Духи Добрых Снов всегда навещали Гришу рано. В этот раз они тоже не заставили себя ждать. Один из них с синими стрекозиными крыльями быстро коснулся Гришиного лба и улетел дальше – сеять сны. Он делал это в прямом смысле: у духов Добрых Снов были особые семена. Крошечные, прозрачные, как одуванчиковый пух, легкие, они растворялись над спящим, и из этих семян вырастали настоящие сны, смешиваясь с желаниями, с фантазиями, с радостными и хорошими воспоминаниями. Увы, семян тоже не всегда хватало, и тогда тем, кто оказался обделен, не снилось ничего. Ну или маленькие пакостные духи Дурных Снов сеяли свои гадкие семена, похожие на черную пыль, от которой хочется чихать.

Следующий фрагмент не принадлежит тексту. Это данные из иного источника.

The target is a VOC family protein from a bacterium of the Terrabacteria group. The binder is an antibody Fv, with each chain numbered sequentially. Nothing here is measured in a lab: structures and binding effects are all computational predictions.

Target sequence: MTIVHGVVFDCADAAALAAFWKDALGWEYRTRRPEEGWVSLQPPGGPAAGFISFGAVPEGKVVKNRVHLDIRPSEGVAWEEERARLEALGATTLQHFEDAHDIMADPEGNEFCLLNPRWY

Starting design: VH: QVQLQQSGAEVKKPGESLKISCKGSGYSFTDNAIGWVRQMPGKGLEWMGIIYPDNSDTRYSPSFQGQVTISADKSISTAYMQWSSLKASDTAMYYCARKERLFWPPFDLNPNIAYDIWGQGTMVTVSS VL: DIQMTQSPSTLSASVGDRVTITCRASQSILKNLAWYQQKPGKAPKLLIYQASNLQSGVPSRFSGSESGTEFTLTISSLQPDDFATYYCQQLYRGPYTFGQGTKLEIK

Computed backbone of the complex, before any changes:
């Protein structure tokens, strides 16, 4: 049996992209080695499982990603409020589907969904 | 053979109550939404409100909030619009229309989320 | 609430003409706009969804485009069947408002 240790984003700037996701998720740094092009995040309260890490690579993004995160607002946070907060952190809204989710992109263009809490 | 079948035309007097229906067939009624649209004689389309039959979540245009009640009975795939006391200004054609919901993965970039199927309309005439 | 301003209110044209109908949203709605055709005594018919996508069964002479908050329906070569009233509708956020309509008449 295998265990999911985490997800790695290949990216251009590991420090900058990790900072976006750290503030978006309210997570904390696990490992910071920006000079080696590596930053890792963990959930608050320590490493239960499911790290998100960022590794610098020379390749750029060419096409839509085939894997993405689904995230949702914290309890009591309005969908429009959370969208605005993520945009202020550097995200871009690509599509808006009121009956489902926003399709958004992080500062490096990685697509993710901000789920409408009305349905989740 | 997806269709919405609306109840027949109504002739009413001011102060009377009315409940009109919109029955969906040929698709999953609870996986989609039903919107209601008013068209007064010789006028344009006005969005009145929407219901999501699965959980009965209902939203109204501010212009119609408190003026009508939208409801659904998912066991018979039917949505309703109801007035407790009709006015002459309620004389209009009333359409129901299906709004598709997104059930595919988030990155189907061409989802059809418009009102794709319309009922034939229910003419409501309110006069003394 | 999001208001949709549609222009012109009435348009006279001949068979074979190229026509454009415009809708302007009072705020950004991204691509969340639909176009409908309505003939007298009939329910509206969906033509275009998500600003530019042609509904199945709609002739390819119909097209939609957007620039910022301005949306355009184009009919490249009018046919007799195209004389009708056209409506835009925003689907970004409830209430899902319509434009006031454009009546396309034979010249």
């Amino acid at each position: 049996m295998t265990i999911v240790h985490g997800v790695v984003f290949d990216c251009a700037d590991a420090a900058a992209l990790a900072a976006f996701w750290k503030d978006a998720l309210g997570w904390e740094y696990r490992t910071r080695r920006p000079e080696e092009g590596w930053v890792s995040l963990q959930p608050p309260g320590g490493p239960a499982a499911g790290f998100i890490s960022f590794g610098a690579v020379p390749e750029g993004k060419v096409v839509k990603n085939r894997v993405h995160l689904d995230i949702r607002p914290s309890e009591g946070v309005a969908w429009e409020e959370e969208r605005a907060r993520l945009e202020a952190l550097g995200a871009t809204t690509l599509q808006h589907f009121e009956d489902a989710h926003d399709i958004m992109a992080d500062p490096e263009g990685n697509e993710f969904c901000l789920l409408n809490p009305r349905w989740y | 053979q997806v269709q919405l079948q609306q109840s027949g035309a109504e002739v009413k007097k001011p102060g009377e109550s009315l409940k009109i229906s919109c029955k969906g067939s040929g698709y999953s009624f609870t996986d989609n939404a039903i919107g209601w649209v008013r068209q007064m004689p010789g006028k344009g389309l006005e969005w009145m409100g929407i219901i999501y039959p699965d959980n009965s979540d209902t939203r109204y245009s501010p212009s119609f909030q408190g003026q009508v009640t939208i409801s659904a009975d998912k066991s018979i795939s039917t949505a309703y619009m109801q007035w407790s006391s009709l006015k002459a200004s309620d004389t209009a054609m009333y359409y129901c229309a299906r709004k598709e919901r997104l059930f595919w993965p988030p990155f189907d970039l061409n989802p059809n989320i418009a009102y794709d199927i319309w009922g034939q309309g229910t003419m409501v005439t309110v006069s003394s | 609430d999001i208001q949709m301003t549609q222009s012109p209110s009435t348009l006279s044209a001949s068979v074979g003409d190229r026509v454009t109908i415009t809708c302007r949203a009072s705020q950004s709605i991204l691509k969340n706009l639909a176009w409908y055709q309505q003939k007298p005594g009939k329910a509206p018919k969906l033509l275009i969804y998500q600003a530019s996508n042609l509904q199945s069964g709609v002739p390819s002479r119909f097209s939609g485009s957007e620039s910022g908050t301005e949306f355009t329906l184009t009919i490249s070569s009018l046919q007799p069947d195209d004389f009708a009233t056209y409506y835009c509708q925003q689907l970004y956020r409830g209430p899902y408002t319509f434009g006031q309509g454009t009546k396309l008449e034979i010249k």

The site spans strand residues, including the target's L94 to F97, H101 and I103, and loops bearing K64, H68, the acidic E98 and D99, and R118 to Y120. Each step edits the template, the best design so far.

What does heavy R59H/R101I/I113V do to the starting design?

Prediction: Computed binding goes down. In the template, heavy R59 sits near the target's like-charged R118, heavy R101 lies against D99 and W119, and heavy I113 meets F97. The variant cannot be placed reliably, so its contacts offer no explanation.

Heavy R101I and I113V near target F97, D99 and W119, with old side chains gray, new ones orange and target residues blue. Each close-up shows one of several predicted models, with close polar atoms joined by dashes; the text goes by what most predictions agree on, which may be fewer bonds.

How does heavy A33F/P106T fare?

Гришиной бабушке сегодня духа Добрых Снов не досталось, и она ждала, когда придет сон. Наконец и она уснула.
В Гришиной комнате покачивались в темноте белые шторы. Дух Летнего Ветра, который присматривал за Гришей, порой залетая к нему в комнату на огонек, крепко спал. Спал на стене наевшийся комар – залетел, потому что форточка была открыта. Спала в своей комнате бабушка. Спала на крылечке общественная серая кошка Мадонна, которую Гриша и бабушка частенько подкармливали. Спал маленький дух на яблоках в подвале. Спала в соседнем доме Сонечка и ее мама. Спали в стойле Евгений Петрович и Зинаида Степановна.

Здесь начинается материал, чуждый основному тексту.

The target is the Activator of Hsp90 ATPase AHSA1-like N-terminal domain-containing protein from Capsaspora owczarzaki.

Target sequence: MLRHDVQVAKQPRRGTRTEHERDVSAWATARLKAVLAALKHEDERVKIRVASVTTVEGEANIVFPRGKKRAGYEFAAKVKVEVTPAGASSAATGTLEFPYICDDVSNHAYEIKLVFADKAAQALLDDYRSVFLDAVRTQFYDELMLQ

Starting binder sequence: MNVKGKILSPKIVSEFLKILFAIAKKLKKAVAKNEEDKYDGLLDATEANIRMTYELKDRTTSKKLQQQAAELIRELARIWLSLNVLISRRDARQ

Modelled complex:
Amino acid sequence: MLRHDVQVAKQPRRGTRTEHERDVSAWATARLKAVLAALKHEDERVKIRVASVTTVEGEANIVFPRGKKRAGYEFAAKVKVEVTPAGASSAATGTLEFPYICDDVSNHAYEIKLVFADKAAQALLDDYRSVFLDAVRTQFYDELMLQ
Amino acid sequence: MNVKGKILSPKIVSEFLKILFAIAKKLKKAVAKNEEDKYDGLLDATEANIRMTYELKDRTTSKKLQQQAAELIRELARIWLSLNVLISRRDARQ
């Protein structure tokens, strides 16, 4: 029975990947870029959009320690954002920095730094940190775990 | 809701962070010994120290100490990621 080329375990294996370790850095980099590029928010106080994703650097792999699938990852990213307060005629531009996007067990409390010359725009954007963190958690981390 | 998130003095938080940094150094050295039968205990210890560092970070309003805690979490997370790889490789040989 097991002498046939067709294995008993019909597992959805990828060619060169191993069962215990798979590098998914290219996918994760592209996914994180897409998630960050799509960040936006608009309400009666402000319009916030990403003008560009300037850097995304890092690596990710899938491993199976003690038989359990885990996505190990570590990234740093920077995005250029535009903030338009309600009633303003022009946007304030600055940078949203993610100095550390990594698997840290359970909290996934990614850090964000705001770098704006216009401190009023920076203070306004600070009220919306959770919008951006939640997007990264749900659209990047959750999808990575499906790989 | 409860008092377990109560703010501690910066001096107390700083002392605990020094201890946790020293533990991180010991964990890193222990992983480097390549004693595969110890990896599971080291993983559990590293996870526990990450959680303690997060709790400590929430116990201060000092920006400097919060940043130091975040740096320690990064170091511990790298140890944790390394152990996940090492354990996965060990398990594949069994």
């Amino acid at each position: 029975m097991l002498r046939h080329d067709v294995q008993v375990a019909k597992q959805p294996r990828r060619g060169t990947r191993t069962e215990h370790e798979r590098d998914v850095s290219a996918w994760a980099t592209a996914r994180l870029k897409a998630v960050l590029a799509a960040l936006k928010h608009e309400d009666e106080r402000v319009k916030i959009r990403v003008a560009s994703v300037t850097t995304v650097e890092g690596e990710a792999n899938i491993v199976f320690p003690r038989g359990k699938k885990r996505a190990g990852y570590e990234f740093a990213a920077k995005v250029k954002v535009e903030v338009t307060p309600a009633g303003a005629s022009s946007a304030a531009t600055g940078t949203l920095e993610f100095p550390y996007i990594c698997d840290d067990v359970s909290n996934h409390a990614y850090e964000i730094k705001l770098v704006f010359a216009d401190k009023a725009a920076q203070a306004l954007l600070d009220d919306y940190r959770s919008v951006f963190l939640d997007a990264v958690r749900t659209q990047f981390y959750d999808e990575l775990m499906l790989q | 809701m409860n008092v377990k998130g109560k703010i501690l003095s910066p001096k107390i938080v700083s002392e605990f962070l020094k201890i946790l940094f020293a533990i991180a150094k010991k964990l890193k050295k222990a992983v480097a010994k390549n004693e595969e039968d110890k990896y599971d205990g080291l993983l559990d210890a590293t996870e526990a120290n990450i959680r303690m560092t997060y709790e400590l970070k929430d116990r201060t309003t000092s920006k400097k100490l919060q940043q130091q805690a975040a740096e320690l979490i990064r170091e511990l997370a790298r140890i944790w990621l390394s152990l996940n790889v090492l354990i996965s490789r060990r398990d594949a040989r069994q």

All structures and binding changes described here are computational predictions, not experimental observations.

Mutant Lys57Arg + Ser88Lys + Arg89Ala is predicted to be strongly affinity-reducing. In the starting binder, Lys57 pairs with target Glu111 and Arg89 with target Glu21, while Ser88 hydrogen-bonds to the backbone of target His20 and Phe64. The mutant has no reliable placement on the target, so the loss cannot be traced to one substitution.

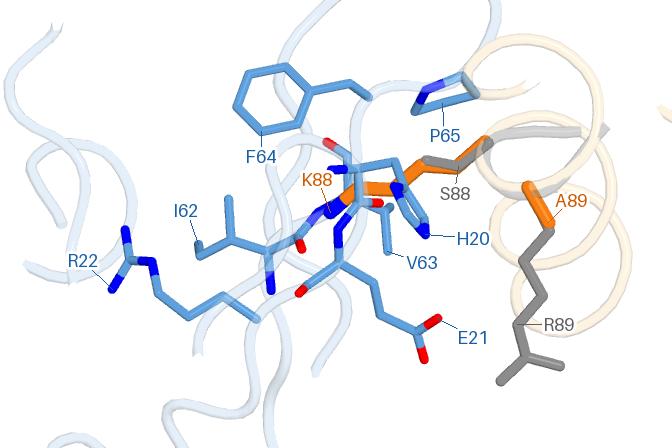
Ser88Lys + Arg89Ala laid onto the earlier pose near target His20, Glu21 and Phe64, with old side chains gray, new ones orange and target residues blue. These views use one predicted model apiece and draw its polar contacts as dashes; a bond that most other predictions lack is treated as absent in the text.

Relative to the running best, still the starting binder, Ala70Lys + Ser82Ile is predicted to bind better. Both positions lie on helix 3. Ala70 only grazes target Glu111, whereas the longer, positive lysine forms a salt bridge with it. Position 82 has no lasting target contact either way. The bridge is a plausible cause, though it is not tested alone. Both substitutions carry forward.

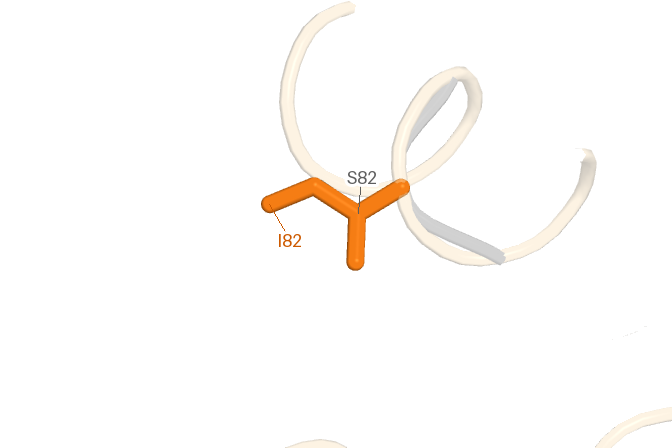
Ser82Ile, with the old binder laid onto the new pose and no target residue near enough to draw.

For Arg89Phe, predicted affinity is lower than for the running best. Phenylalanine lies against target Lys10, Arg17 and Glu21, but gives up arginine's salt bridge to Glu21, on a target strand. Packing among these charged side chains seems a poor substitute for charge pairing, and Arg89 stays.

Духи Добрых Снов тоже уснули, завернувшись на ночь в опавшие дубовые листья. Им там было тепло.
В Гришином доме царствует сон. Тишина. Темнота. Только белая луна тускло подсвечивает белые занавески.
Вдруг щелкнула бабушкина швейная машинка. Упала на пол кружевная лента, которую бабушка пришивала к платью. Свалились ножницы, звонко щелкнув по полу металлическим тяжелым боком.
По комнатам пронесся стремительный ветер, но он был не свежим августовским ветром от сквозняка. Этот ветер пах женскими сладкими духами, прокисшими и перестоявшими в воде цветами и вазелиновой просроченной помадой. Это же мадам Коварство собственной персоной! Но что ей надо?